Life around the world continues to change as governments and citizens grapple with the persistent presence of COIVD-19. It has impacted every area of both business and private lives, and the world of venture capitalists has felt the influence as well.
Though once a thriving and steadily growing market opportunity for investors and venture-backed companies, the future of this investment area seems a little more precarious.
As a result of the pandemic, companies that had once sought new ways to grow fought to merely survive. Going forward, venture capitalists like Mark Stevens have some tough decisions to make.
The need for a financial strategy
In light of the toll COVID-19 took on economies around the world, there are questions of fundraising and financial foundations.
Investors need assurances of recovery and growth in a post-pandemic market, but it is still too soon to tell for many of the companies that are in desperate need of finding.
In the time crunch, investors aren’t afforded much time for deliberation. As a result, both the company in need and the potential investor have to consider extended sales or payment cycles, the current funding needs, any potential market liquidity, any current or potential constraints, and the overall expectations for the market.
Venture capitalists need to protect their assets and investments before they can consider moving forward into new areas of opportunities.
However, they need to decide on their financial strategy now, as the cry for funding help will only grow louder as more startups are threatened by the impact of COVID-19.
Change your liquidation preference terms
With the finance environment favoring investors, those who know their business should re-examine the liquidation preference rights that are given to stockholders with preferred stock.
The conditions should move in favor of the preferred holder that wants to “de-risk” their investments.
You could achieve this by using the special rights of the preferred shares through an initial public offering, change the terms of the preferred participators, and increase either the priority of or multiple of invested capital.
Liquidation preference is usually set at an amount that is based on a multiple of the invested capital. Investors could request an increase in the multiple or at the very least, their multiple receive priority over pre-existing preferred holders.
However, changing toward high liquidation preferences can also limit the potential for receiving the process in a liquidation event for any existing shareholder, employees, or the founders.
Request more participation preferred rights
For an investor to make this request, it would all the investor to receive his or her multiple on the invested capital as if the shares of preferred stock had been converted into common stock, in addition to receiving the pro-rata share of distributions that are issued to the common stockholders.
This practice was not as favorable over the last 10 years, but the impact of COVID-19 may have more investors demanding more favorable investment terms.
Participating preferred terms won’t be met with a lot of enthusiasm by many companies and the existing stockholders because the practice potentially reduces the returns of the existing stockholders when the shares a distributed.
Push for extra protection with an Initial Public Offering (IPO)
Changes in the control of a company or a sale of the company often trigger a preferred stock liquidation preference right.
An IPO isn’t generally considered a deemed liquidation event, so when an IPO is completed, the preferred stockholders don’t have to be given their liquidation preference. Instead, the shares are converted into common stock as it related to the IPO, but also according to any automatic conversions provisions that have been written in the company’s charter document.
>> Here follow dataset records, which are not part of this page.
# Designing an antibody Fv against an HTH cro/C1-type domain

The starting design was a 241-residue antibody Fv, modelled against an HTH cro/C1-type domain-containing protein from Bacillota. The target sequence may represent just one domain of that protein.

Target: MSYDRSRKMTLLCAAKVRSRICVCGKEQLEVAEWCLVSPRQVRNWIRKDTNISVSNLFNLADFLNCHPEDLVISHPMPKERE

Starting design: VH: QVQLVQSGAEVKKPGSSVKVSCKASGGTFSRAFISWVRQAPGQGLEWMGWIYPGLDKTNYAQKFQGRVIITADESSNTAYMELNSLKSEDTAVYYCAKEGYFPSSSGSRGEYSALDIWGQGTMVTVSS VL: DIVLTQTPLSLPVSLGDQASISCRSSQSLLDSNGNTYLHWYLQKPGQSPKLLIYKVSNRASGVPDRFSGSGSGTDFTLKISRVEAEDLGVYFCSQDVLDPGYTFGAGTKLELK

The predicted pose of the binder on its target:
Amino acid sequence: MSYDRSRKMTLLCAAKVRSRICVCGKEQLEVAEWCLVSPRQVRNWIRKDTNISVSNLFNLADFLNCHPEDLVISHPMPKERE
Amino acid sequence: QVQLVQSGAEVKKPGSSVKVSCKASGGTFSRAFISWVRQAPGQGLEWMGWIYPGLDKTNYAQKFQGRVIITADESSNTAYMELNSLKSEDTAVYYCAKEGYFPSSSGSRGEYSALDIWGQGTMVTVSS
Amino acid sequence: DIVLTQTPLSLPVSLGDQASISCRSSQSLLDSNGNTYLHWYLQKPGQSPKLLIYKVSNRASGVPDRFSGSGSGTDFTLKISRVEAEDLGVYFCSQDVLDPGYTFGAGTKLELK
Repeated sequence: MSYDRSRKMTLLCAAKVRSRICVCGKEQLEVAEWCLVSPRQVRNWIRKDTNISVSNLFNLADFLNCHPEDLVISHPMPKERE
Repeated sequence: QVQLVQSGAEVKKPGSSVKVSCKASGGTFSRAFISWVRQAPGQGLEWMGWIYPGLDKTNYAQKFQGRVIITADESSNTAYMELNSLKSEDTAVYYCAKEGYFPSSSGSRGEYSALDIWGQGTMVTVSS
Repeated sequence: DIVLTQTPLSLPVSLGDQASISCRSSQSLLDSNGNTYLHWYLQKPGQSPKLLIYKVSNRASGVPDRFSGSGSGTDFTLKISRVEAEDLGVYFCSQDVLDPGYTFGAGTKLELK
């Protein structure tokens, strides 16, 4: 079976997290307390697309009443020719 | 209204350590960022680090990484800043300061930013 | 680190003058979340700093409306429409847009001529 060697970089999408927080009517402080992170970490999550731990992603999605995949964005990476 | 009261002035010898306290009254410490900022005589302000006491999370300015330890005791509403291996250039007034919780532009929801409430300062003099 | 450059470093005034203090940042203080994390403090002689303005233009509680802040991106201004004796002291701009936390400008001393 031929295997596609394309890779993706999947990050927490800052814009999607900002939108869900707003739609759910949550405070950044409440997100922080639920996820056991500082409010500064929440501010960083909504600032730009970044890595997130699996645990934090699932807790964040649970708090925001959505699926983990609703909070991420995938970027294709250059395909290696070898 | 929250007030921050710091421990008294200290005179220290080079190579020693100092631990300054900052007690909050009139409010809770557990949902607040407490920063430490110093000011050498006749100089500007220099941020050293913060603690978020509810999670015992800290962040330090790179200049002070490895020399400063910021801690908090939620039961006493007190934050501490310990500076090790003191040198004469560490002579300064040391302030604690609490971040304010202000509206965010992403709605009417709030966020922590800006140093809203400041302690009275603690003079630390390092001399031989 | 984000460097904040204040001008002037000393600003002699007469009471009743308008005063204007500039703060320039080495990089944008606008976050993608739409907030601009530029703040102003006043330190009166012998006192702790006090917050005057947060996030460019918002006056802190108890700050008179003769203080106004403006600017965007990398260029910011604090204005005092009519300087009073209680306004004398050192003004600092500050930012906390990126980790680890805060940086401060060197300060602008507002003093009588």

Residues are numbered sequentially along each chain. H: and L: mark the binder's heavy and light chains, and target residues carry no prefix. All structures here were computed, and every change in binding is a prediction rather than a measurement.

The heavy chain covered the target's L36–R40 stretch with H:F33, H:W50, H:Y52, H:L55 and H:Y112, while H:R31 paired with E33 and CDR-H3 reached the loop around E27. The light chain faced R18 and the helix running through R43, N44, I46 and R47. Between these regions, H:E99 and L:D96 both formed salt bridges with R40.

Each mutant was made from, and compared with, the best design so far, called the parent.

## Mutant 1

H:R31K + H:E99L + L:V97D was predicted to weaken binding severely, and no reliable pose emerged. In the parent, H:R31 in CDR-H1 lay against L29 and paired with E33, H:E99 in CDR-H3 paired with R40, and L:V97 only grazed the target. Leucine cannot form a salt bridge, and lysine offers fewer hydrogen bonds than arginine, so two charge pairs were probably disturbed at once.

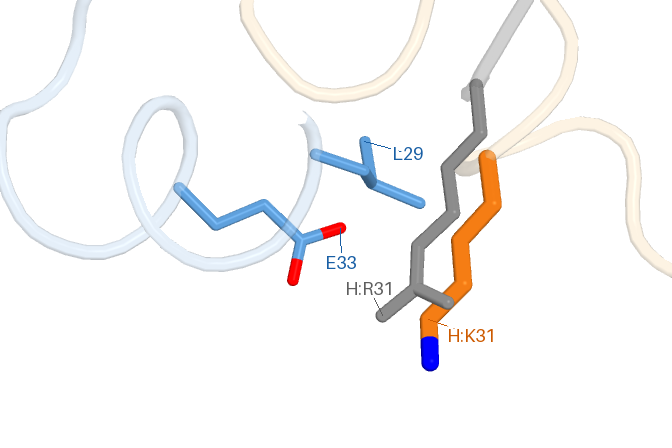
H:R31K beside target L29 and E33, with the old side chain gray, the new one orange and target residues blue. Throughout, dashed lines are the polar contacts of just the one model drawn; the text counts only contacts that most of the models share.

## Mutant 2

Because of the risks that are looming on the horizon, wise investors will try to negotiate for extra protection in the event of an IPO. It could be that investors require new preferred shares to have a certain price and automatic conversion into common stock.
Another protection could be requesting that any shares of preferred stock be converted into the same number of common shares that would have been received had the IPO been a deemed liquidation event.
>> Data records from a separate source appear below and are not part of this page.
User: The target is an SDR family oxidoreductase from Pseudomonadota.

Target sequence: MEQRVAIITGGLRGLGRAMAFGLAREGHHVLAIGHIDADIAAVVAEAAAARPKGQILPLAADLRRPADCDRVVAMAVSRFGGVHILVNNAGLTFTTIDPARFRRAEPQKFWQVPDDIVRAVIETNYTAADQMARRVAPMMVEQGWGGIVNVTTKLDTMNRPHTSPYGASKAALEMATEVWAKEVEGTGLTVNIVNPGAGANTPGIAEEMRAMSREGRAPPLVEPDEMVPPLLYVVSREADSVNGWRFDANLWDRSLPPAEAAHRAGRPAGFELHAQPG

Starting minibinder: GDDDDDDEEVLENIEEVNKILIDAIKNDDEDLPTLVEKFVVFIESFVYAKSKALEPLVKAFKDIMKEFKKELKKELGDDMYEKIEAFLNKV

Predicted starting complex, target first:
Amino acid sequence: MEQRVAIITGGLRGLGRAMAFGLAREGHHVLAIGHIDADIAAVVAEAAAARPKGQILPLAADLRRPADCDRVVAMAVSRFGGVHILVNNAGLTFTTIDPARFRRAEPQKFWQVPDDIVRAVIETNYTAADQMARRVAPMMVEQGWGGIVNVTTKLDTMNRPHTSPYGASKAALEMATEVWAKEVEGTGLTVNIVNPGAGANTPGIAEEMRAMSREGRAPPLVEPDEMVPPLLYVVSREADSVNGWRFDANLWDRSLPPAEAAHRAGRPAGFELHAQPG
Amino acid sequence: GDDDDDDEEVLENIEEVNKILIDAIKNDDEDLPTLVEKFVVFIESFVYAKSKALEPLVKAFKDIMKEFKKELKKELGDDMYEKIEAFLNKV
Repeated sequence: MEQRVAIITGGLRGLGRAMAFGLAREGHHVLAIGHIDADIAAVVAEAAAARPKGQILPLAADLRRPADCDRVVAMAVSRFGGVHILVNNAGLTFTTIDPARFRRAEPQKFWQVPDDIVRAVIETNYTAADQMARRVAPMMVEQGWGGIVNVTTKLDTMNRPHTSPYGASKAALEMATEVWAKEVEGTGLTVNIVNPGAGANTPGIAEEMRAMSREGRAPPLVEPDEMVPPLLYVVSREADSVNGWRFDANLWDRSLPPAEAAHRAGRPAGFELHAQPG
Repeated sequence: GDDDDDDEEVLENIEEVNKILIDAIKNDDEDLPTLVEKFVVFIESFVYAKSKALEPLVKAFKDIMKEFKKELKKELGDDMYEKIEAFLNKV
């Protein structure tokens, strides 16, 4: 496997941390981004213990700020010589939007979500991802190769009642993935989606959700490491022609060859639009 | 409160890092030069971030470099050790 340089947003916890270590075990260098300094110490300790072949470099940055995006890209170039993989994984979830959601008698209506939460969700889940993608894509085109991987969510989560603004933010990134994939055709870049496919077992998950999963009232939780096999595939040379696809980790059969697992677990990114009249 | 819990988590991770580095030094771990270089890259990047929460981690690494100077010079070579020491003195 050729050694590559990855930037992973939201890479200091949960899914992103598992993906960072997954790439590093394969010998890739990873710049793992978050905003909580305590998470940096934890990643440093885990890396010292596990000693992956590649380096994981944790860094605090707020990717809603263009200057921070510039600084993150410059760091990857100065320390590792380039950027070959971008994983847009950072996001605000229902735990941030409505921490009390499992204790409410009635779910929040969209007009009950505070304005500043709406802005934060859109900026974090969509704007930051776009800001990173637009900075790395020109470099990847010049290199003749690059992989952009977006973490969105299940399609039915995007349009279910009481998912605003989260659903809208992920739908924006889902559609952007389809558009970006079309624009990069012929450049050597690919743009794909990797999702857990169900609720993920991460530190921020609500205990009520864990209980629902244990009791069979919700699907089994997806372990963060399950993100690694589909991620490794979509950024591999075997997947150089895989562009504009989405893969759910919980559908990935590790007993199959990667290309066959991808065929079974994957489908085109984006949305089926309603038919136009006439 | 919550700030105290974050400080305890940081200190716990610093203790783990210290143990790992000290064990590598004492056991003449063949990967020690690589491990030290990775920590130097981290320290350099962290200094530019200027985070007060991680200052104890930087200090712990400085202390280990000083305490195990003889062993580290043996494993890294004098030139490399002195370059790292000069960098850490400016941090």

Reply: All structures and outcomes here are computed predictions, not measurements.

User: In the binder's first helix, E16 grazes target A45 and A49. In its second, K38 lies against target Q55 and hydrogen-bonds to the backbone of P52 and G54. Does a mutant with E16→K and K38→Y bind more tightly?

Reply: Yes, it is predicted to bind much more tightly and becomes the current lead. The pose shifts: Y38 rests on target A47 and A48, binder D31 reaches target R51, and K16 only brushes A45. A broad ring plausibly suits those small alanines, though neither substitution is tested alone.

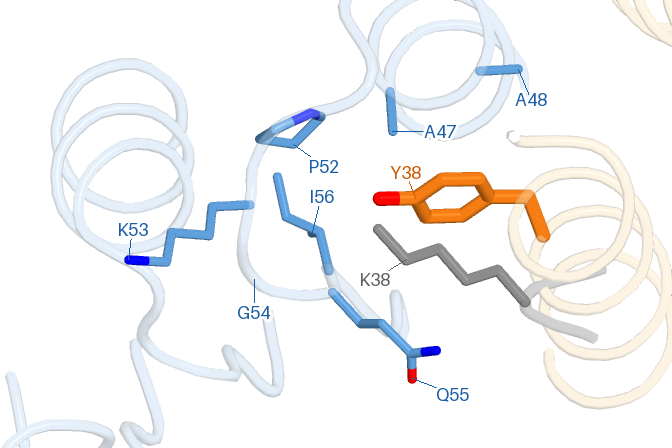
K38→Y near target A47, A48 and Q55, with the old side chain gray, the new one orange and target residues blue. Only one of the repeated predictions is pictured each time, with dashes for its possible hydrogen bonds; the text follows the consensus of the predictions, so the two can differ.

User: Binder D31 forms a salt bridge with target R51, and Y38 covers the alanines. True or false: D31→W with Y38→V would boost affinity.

Increase preferred stock voting protection
In every stage of venture financing, there are special classes or series voting rights.
Within these practices, one more series of preferred stock, and any series of preferred stock on a combined voting basis, special privileges of approval for certain company actions.
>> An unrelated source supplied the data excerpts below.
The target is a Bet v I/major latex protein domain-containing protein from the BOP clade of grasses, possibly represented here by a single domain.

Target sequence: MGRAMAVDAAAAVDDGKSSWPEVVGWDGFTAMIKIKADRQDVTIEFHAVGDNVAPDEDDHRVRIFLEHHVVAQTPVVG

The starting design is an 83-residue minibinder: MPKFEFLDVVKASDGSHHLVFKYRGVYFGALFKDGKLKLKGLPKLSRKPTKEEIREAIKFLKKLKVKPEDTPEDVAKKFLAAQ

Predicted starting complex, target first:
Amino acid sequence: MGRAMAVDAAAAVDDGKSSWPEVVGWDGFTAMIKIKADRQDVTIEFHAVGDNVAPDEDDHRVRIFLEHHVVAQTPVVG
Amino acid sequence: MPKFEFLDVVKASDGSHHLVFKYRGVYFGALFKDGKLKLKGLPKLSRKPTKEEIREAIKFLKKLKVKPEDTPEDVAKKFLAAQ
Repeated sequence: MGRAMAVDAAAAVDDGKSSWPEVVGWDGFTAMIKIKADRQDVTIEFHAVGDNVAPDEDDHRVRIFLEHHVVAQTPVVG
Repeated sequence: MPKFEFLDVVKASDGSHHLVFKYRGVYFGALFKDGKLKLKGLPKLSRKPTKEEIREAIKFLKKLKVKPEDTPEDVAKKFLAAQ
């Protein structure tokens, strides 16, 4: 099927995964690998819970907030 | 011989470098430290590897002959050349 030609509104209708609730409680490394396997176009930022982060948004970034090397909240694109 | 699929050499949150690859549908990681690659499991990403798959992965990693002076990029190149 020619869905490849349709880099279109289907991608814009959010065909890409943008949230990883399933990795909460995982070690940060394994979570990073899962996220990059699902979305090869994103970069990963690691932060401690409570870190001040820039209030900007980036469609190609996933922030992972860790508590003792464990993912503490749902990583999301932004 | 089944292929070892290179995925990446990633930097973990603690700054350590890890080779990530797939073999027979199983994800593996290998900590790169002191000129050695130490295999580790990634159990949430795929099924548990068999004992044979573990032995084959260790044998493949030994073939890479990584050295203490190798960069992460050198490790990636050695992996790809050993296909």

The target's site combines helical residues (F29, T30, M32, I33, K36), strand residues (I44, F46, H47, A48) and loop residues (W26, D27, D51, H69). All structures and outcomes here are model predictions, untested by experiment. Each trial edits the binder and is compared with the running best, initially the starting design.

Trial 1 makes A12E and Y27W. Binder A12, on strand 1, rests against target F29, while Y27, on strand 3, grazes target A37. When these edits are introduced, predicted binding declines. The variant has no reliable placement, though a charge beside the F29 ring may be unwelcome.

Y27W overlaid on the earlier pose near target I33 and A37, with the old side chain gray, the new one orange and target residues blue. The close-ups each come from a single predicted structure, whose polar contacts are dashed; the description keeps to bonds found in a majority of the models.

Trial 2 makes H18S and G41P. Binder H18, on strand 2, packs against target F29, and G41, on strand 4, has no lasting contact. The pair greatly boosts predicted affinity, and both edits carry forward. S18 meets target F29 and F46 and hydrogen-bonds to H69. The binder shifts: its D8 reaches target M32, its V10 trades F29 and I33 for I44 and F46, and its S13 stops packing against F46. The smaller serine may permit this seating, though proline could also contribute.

Such actions generally include amendments to the charter or bylaws, the repurchasing of common stock, the creation of senior preferred shares, and change of control arrangements or transactions that affect the capital structure of the company.
Venture capitalists may be in a position to push for greater control by asking for additional consent rights.
These are just a few of the changes that the savvy investor may push for in the months and years following COVID-19. There will definitely be greater demand for funding and investments, putting those with money in the driver’s seat at the negotiation table.